COS 50-9
Spatial fire spread and the evolution of flammability among grasses

Tuesday, August 11, 2015: 4:20 PM
329, Baltimore Convention Center
A. Carla Staver, Ecology and Evolutionary Biology, Yale University, New Haven, CT
Emmanuel Schertzer, Laboratoire de Probabilités et Modèles Aléatoires, CNRS, UPMC Univ. Paris 06, Paris, France
Background/Question/Methods

The evolution of flammability has attracted substantial attention from both empirical and theoretical perspectives. The paleo-literature debates whether flammability alone can explain diversification and ecological dominance of some plant lineages (e.g. tropical C4 grasses). From the theoretical perspective, flammability has been considered as both a cooperative and a competitive one. On the one hand, communities are only flammable if many members are flammable; on the other, flammability is a beneficial trait only inasmuch as it excludes non-flammable competitors.

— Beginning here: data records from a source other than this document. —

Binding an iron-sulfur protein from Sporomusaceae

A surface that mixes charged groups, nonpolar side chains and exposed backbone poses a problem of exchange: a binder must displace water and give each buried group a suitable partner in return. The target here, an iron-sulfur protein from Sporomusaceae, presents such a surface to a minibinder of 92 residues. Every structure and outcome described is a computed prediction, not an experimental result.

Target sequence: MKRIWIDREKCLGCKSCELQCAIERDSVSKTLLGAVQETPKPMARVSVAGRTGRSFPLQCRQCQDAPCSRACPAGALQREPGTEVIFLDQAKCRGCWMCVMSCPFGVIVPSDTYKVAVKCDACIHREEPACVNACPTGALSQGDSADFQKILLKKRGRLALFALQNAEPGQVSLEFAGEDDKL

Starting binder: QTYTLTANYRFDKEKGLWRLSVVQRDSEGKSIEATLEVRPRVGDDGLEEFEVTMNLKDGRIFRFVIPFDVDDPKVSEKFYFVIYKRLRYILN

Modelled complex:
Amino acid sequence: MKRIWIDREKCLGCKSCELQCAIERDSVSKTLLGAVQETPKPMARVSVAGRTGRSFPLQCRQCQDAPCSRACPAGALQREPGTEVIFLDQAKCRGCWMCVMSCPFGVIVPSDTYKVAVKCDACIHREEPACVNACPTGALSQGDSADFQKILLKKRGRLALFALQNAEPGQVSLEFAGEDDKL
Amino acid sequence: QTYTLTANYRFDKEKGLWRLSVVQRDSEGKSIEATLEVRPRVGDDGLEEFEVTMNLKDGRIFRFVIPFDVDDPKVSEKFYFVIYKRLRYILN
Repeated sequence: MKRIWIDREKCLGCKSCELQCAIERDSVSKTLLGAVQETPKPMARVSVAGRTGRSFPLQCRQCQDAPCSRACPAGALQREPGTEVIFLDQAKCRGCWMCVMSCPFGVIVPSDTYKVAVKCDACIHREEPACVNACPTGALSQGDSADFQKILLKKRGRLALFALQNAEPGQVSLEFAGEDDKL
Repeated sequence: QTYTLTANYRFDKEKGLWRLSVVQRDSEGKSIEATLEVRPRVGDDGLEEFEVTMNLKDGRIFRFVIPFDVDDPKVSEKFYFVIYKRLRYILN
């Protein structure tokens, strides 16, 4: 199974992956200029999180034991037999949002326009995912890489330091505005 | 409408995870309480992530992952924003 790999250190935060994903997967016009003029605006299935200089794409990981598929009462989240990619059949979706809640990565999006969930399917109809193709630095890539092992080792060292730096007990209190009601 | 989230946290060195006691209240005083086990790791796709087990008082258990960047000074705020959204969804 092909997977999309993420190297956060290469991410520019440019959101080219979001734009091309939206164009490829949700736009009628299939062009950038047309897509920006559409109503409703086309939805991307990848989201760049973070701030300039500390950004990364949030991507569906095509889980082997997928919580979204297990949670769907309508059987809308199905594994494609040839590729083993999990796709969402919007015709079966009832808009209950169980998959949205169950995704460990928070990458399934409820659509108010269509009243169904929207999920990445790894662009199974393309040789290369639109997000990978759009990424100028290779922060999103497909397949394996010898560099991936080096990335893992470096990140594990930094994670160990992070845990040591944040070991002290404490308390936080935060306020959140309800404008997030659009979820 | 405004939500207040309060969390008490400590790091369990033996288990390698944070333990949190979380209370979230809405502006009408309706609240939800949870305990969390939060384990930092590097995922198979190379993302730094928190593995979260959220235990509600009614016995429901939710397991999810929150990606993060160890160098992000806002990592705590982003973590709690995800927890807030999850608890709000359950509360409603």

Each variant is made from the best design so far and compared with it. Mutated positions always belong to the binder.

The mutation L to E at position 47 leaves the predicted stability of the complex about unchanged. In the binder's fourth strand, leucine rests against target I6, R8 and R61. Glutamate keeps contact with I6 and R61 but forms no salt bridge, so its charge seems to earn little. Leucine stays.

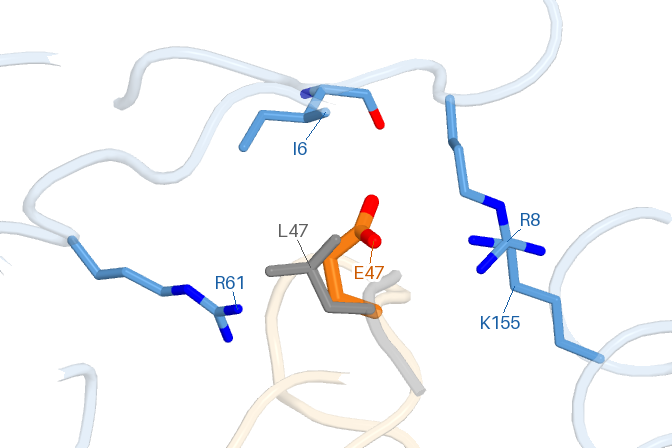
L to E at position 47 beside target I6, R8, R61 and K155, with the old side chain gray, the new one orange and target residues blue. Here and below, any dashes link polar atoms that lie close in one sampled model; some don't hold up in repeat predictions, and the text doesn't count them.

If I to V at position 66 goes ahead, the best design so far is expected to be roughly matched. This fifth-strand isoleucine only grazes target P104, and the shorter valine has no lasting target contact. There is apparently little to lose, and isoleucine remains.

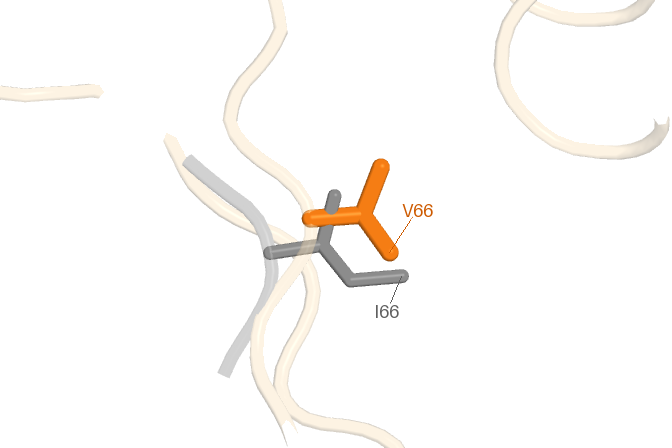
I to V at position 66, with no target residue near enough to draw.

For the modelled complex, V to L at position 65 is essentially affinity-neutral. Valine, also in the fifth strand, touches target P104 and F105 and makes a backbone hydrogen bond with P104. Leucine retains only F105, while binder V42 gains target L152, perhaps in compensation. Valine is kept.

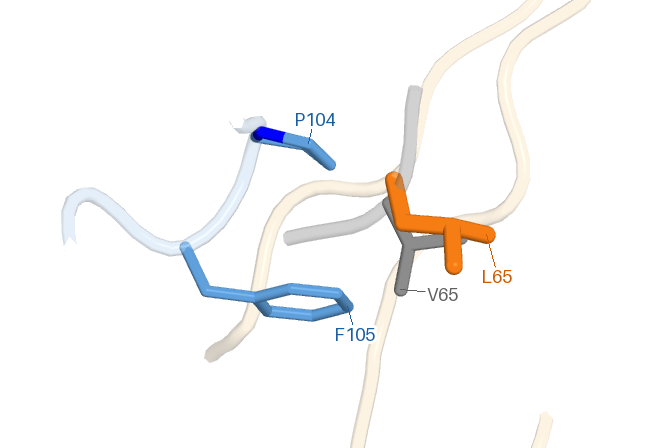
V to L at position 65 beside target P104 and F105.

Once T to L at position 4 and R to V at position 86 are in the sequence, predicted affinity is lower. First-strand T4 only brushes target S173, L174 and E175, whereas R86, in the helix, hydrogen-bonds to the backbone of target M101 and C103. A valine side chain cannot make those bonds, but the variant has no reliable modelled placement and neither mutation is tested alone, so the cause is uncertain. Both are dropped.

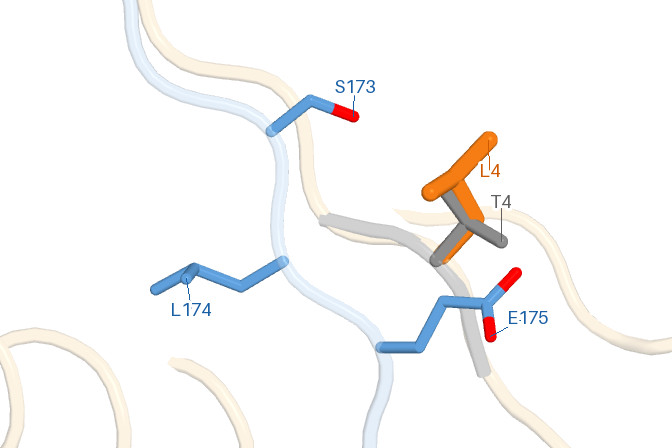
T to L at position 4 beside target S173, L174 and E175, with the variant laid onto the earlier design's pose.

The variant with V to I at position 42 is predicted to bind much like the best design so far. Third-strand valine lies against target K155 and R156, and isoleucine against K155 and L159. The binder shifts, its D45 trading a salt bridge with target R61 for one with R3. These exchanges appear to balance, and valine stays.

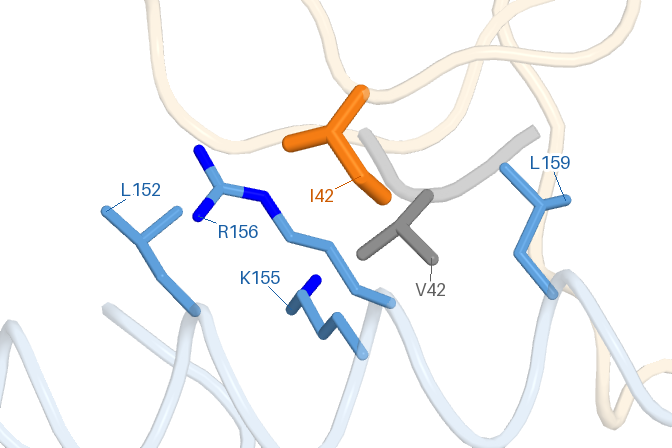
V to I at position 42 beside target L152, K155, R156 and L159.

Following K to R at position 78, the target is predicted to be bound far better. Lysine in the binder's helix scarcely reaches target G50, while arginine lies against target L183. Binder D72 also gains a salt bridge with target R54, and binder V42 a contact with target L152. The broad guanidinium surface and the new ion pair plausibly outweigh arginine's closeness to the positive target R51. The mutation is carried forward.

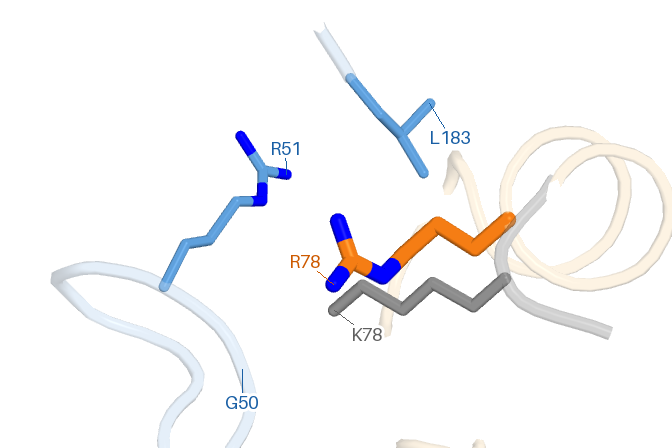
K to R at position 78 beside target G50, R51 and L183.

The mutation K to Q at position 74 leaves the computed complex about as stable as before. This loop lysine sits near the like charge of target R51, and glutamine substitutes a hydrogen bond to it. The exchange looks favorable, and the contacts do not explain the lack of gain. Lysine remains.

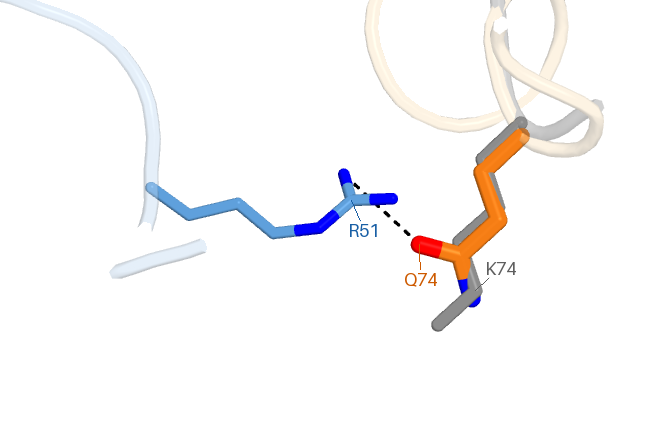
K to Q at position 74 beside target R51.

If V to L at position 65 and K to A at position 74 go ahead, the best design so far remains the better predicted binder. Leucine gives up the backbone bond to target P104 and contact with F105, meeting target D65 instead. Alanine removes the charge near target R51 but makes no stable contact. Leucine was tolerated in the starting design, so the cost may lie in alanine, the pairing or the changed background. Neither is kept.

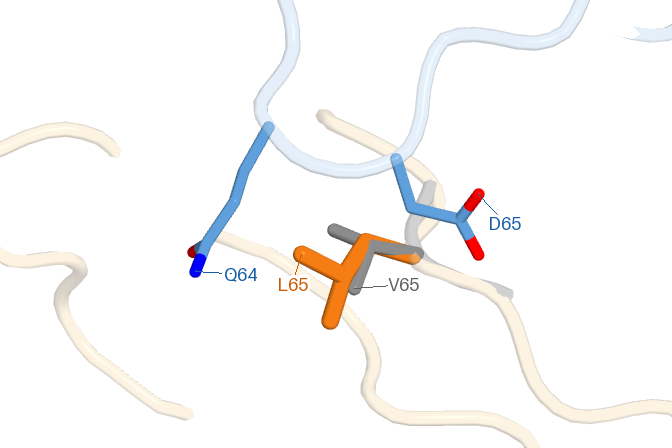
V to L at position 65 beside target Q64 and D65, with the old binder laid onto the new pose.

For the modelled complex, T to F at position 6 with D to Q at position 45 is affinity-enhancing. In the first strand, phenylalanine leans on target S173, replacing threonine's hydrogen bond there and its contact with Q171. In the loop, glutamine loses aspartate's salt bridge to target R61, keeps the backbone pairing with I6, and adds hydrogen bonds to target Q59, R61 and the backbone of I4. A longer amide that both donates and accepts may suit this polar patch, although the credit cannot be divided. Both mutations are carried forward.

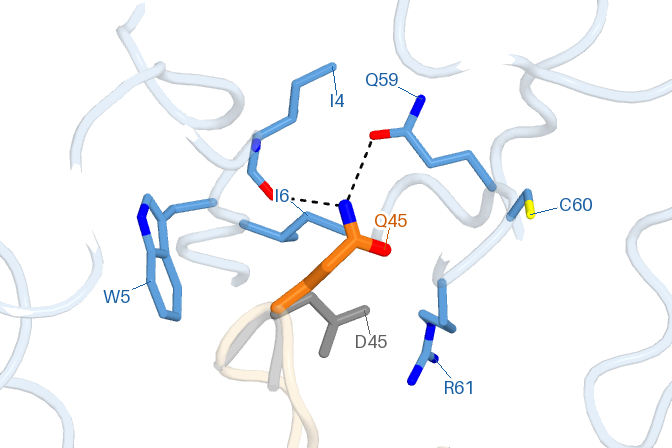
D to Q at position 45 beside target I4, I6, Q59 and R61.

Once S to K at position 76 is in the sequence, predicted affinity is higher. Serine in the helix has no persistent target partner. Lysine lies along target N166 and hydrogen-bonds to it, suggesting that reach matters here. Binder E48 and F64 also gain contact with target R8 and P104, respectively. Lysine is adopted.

Here, we consider a theoretical model for the evolution of flammability in the context of spatial fire spread. We consider fire as an infection process, such that only when a substantial fraction of a community is flammable can fire spread. Flammability is partially environmentally controlled (arid environments dry fuels) and partially an evolvable trait (some fuels dry more readily than others). Flammability traits are based on perennial tropical grasses; moist grasses decompose but do not burn readily, while drier grasses burn but do not decompose readily. Grasses that neither burn nor decompose self-shade and thus die more readily. After a mortality event, a patch is colonized by the genetic offspring of surviving neighbors, with some probability of a small trait mutation.

Results/Conclusions

We find that flammable and non-flammable landscapes represent alternative stable states in some environments, where fires favor flammability traits but the absence of fires favors decomposition. However, the evolution of a flammable trait, from a non-flammable ancestor, can only happen when the environment is so dry that fires are inevitable (i.e.when flammability is the only stable landscape configuration). In a temporally variable environment, flammable traits are thereafter maintained even when the environment becomes wetter, via a positive feedback with fire. In a spatially variable environment, flammable traits that evolved in a locally dry environment can spread, via nearest neighbor effects, into wetter areas of the landscape.

Thus, we find that fire alone probably did not drive the evolution and rise in ecological dominance of C4 grasses. However, flammability traits may have evolved in either a globally or locally fire-prone (e.g. a dry or high oxygen) environment, and fire might then plausibly have promoted the widespread persistence or invasion of flammable plants.